Try it: Leaving out the pictures, return word for word the stretch of entries below from the line holding "Model: It covers" through the line holding "Leucine in place of heavy Phe56 near".

Collected data entries:

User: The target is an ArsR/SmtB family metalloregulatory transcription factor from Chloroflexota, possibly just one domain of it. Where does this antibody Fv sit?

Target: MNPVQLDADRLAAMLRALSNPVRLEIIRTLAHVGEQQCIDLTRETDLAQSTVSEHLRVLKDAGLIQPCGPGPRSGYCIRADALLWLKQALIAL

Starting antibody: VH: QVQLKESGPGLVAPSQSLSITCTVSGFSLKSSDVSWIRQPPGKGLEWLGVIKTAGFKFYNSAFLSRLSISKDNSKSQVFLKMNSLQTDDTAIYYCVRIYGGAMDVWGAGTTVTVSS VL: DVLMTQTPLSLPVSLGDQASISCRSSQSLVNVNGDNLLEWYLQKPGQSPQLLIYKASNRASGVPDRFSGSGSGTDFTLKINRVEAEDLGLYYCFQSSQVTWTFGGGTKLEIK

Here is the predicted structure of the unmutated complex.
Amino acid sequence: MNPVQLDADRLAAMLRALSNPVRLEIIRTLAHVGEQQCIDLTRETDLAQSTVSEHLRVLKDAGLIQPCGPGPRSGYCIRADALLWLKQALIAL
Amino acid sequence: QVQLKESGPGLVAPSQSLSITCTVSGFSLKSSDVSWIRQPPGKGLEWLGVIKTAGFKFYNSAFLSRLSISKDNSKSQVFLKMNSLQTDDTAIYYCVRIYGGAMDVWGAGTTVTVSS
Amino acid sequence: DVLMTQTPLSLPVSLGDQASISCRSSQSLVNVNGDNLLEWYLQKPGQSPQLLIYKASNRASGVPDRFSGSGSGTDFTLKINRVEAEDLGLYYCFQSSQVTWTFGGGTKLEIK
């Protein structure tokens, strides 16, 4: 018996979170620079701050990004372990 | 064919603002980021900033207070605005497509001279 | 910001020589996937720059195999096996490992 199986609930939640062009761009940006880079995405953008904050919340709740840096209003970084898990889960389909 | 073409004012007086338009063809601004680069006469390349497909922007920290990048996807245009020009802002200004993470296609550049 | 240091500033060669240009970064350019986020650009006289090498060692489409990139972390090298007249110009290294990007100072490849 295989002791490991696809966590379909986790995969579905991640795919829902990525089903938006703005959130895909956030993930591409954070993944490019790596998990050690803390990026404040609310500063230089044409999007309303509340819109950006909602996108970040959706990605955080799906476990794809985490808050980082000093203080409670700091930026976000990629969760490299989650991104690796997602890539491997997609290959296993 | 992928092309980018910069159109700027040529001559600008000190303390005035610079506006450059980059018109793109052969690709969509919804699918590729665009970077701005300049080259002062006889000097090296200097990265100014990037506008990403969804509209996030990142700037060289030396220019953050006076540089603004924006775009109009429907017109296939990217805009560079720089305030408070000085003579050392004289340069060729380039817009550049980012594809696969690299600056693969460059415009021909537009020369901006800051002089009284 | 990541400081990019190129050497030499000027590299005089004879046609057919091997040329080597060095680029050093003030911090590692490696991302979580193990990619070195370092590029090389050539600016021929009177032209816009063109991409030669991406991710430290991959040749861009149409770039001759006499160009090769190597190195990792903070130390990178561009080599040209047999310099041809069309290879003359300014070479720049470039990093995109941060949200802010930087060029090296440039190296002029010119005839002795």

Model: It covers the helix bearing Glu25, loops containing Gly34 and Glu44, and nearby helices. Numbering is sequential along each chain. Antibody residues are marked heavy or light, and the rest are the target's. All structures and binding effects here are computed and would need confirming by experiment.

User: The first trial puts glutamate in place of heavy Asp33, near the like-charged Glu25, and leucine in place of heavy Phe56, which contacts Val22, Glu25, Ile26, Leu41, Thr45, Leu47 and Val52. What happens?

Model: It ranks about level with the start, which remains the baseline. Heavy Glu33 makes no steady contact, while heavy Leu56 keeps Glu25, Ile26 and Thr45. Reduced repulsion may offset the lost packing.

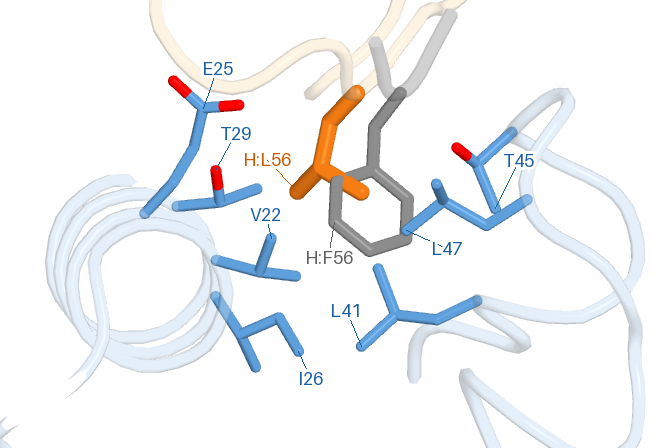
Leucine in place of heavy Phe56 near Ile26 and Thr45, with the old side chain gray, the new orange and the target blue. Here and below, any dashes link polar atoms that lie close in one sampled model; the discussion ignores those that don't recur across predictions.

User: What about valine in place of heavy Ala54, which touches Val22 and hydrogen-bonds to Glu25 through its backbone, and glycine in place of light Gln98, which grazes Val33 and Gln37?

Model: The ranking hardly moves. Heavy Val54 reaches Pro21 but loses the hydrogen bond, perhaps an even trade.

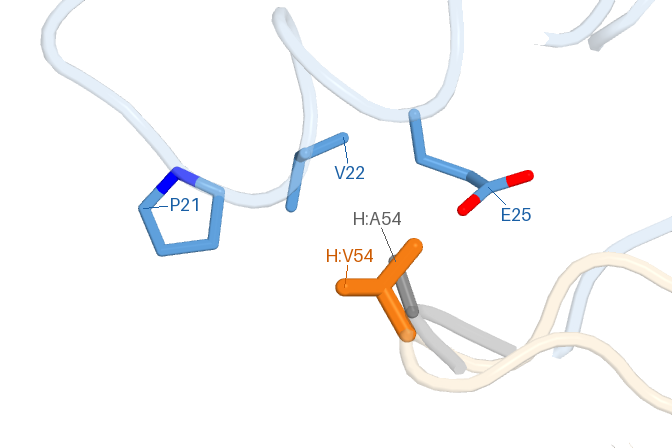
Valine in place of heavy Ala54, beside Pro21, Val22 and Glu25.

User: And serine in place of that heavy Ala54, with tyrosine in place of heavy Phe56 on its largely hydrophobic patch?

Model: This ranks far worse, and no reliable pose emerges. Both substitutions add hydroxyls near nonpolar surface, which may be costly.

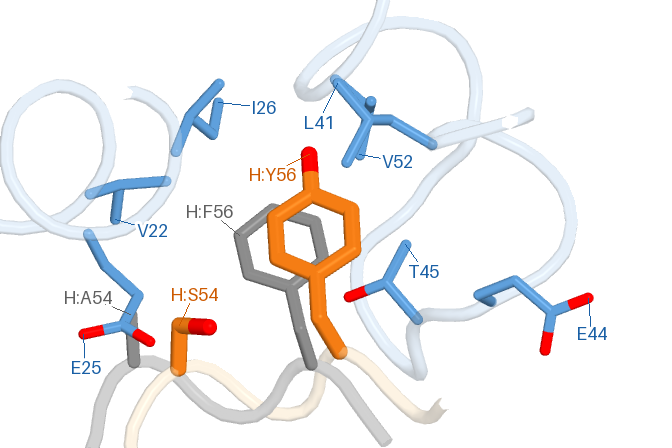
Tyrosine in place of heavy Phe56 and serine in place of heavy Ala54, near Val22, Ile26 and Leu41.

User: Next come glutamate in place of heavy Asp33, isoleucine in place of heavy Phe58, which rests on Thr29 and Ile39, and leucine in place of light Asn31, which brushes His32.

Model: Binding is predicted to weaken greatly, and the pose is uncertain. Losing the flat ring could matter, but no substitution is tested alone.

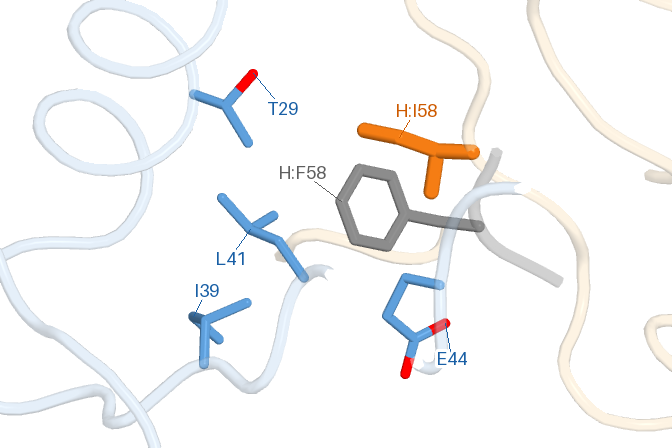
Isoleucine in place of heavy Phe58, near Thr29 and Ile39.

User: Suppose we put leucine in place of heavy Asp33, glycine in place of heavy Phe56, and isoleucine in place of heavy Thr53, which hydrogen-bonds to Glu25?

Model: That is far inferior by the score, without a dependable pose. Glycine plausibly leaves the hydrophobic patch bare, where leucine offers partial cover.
==
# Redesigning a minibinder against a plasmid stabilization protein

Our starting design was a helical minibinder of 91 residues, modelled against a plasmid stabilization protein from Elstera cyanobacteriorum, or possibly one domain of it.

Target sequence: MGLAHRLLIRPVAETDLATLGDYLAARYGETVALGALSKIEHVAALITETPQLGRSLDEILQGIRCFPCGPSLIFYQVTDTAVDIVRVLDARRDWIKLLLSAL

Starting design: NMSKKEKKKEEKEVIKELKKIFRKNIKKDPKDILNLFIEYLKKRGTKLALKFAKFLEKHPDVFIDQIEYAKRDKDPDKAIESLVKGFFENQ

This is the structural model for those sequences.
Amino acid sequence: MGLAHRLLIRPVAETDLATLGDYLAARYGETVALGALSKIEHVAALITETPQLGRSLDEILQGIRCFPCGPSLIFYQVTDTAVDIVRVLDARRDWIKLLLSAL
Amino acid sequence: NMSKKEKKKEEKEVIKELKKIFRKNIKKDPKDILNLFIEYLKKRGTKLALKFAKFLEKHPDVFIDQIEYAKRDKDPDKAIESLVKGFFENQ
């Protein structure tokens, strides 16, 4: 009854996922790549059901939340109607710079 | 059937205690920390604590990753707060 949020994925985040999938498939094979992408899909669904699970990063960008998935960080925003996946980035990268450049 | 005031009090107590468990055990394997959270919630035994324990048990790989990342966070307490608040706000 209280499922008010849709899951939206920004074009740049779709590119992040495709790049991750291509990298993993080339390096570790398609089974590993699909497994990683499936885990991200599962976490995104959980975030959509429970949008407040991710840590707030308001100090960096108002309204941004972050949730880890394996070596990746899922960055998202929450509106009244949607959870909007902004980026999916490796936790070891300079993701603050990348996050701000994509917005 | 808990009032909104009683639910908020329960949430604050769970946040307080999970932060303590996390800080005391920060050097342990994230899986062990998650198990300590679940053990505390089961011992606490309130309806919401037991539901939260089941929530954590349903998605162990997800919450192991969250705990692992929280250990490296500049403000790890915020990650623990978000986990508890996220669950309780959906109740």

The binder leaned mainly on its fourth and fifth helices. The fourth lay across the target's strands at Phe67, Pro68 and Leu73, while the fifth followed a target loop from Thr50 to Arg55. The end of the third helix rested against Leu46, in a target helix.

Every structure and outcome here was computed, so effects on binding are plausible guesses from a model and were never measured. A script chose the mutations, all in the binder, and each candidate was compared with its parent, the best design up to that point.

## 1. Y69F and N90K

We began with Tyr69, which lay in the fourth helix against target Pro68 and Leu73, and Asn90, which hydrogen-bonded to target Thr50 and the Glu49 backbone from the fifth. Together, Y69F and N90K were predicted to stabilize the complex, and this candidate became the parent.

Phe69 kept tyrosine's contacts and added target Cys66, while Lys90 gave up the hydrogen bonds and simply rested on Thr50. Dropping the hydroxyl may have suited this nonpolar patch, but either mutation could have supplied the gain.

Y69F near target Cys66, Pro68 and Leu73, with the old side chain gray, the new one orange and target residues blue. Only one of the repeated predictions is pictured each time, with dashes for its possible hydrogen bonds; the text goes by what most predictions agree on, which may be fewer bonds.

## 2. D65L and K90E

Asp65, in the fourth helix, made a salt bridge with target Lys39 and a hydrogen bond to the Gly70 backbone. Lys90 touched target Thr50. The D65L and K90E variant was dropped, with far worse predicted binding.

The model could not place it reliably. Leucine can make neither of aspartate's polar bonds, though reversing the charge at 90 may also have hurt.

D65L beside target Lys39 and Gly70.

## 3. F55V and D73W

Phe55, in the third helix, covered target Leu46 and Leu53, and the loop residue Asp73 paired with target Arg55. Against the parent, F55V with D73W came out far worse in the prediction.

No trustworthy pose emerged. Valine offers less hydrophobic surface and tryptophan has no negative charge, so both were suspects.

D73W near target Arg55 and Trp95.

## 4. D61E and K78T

Reply to the exercise:
Model: It covers the helix bearing Glu25, loops containing Gly34 and Glu44, and nearby helices. Numbering is sequential along each chain. Antibody residues are marked heavy or light, and the rest are the target's. All structures and binding effects here are computed and would need confirming by experiment.

User: The first trial puts glutamate in place of heavy Asp33, near the like-charged Glu25, and leucine in place of heavy Phe56, which contacts Val22, Glu25, Ile26, Leu41, Thr45, Leu47 and Val52. What happens?

Model: It ranks about level with the start, which remains the baseline. Heavy Glu33 makes no steady contact, while heavy Leu56 keeps Glu25, Ile26 and Thr45. Reduced repulsion may offset the lost packing.

Leucine in place of heavy Phe56 near Ile26 and Thr45, with the old side chain gray, the new orange and the target blue. Here and below, any dashes link polar atoms that lie close in one sampled model; the discussion ignores those that don't recur across predictions.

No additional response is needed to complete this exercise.